Exercise directions:
Copy, exactly as written, the lines that begin at the one containing "A: Strongly unfavourable" and end at the one containing "Q: Binder Asp101". Skip any pictures in the data below.

BEGIN

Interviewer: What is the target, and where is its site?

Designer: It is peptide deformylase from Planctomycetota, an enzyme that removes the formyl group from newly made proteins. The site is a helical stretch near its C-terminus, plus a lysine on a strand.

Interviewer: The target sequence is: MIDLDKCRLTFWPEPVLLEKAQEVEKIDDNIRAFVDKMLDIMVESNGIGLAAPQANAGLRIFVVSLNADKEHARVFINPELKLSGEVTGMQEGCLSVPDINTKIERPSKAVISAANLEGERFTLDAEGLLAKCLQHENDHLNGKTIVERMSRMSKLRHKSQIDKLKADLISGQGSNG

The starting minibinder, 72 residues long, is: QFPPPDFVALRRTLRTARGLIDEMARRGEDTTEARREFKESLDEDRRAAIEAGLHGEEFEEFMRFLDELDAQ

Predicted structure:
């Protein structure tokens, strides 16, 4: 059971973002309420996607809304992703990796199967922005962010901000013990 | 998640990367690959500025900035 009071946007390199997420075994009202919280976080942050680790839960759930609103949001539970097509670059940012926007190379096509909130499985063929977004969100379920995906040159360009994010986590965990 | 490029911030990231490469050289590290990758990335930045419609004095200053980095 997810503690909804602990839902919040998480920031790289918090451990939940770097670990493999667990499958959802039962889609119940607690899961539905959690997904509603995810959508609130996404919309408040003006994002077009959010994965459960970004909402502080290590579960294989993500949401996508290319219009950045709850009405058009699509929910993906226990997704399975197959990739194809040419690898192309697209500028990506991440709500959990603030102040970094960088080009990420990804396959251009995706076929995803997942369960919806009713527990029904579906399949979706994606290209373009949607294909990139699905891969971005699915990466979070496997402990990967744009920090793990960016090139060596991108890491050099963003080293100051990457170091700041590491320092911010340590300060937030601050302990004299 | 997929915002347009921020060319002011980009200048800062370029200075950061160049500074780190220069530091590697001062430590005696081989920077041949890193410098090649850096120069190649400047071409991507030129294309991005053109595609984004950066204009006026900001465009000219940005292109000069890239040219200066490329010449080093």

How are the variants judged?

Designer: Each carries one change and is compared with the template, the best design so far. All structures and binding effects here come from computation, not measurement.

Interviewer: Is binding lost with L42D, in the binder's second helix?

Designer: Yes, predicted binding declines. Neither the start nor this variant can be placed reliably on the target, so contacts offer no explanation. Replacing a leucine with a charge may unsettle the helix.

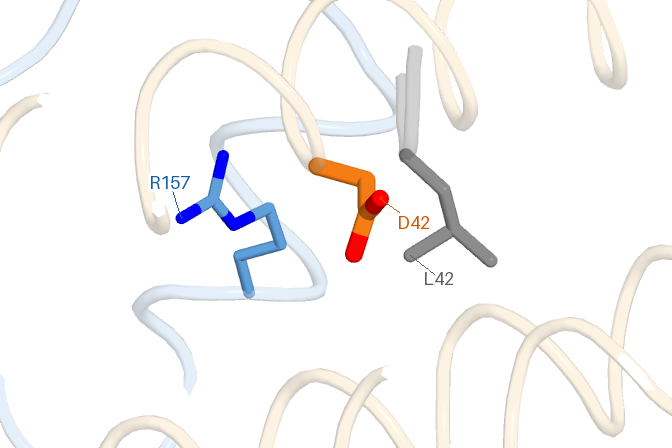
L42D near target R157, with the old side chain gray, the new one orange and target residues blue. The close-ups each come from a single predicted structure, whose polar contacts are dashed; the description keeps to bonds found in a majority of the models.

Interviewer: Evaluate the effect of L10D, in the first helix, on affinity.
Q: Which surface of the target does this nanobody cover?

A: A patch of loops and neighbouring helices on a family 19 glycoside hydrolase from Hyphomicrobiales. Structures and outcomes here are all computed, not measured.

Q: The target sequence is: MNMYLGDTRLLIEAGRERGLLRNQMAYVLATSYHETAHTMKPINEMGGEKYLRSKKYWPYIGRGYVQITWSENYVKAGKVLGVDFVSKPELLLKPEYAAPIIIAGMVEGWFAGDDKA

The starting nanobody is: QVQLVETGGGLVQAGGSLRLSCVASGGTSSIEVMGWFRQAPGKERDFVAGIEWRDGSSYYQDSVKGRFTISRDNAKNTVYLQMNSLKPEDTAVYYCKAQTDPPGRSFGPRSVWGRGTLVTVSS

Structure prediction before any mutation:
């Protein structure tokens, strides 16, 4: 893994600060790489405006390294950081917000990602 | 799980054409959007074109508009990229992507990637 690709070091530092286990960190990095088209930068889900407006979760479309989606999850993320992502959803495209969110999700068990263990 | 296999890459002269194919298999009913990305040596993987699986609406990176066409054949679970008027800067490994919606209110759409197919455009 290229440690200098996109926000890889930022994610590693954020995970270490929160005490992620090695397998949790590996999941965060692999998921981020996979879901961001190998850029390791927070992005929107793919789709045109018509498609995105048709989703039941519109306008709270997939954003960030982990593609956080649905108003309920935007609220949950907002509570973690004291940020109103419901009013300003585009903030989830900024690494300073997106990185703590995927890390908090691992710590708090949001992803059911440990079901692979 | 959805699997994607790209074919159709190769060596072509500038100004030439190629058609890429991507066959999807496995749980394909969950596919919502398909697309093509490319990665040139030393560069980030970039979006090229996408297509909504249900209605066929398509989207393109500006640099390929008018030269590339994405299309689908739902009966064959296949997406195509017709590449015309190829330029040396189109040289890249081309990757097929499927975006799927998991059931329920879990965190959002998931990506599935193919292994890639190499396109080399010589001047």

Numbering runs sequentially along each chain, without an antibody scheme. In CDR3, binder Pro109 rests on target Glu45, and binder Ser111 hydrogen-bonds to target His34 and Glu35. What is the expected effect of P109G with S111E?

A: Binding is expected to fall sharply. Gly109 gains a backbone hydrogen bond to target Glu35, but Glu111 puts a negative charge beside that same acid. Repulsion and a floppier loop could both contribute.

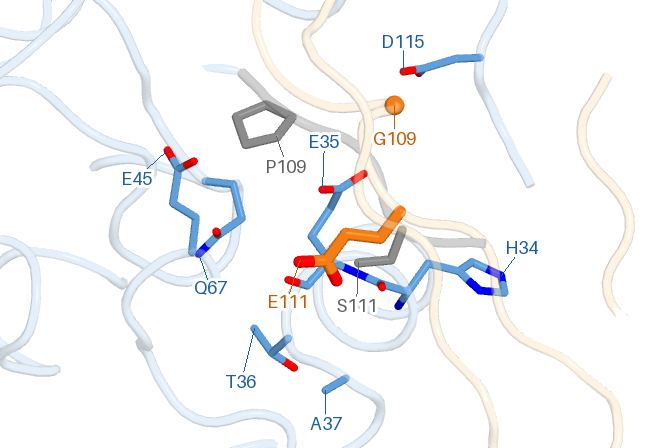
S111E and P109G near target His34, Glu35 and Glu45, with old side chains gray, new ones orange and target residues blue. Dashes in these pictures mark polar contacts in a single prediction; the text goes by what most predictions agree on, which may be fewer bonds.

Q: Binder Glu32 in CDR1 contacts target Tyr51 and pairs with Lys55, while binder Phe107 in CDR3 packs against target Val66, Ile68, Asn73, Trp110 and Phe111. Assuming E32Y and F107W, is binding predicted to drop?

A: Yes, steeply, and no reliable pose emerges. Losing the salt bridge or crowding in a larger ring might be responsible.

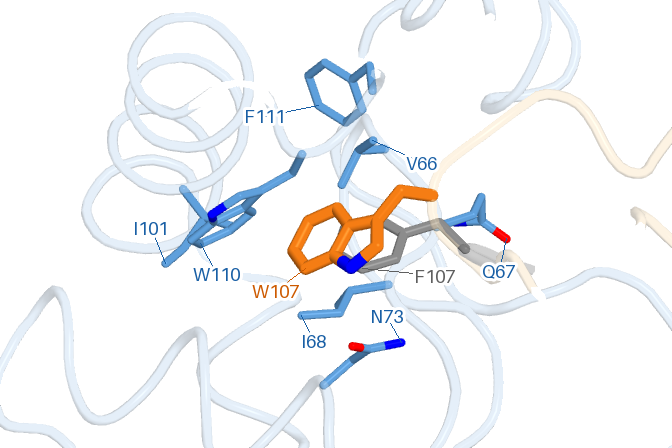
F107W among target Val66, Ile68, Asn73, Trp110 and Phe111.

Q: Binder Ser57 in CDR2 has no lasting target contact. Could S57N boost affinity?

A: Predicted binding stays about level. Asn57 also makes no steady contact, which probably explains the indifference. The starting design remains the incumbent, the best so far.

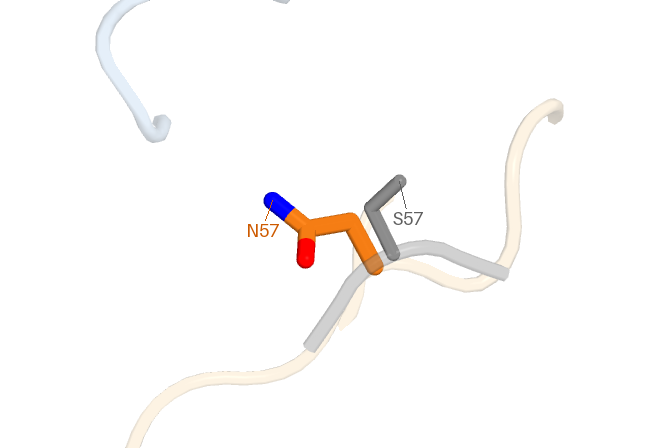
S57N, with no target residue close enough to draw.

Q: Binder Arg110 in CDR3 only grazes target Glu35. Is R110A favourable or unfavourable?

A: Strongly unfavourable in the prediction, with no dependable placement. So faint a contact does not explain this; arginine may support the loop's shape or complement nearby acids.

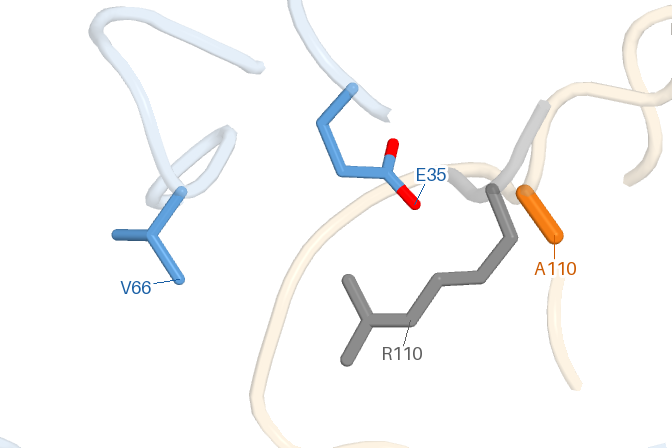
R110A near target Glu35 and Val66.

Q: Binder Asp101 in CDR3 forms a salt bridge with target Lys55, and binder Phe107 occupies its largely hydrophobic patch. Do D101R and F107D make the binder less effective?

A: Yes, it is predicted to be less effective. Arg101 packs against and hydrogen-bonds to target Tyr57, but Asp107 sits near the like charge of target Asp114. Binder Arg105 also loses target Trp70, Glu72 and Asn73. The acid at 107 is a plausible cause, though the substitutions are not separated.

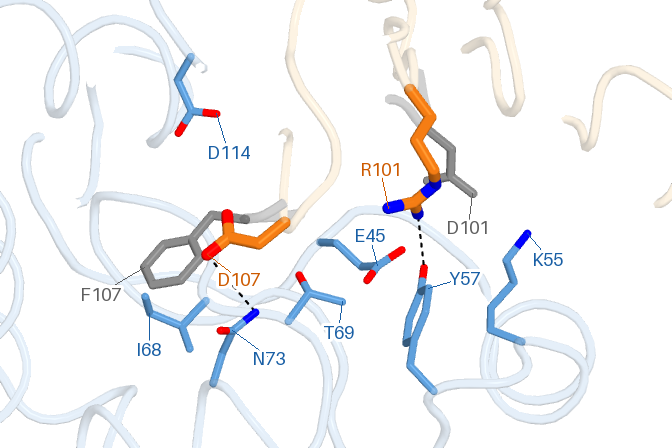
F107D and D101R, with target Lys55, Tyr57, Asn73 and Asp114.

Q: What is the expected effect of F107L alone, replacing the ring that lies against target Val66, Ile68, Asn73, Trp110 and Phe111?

END

Problem solution:
A: Strongly unfavourable in the prediction, with no dependable placement. So faint a contact does not explain this; arginine may support the loop's shape or complement nearby acids.

R110A near target Glu35 and Val66.

Q: Binder Asp101 in CDR3 forms a salt bridge with target Lys55, and binder Phe107 occupies its largely hydrophobic patch. Do D101R and F107D make the binder less effective?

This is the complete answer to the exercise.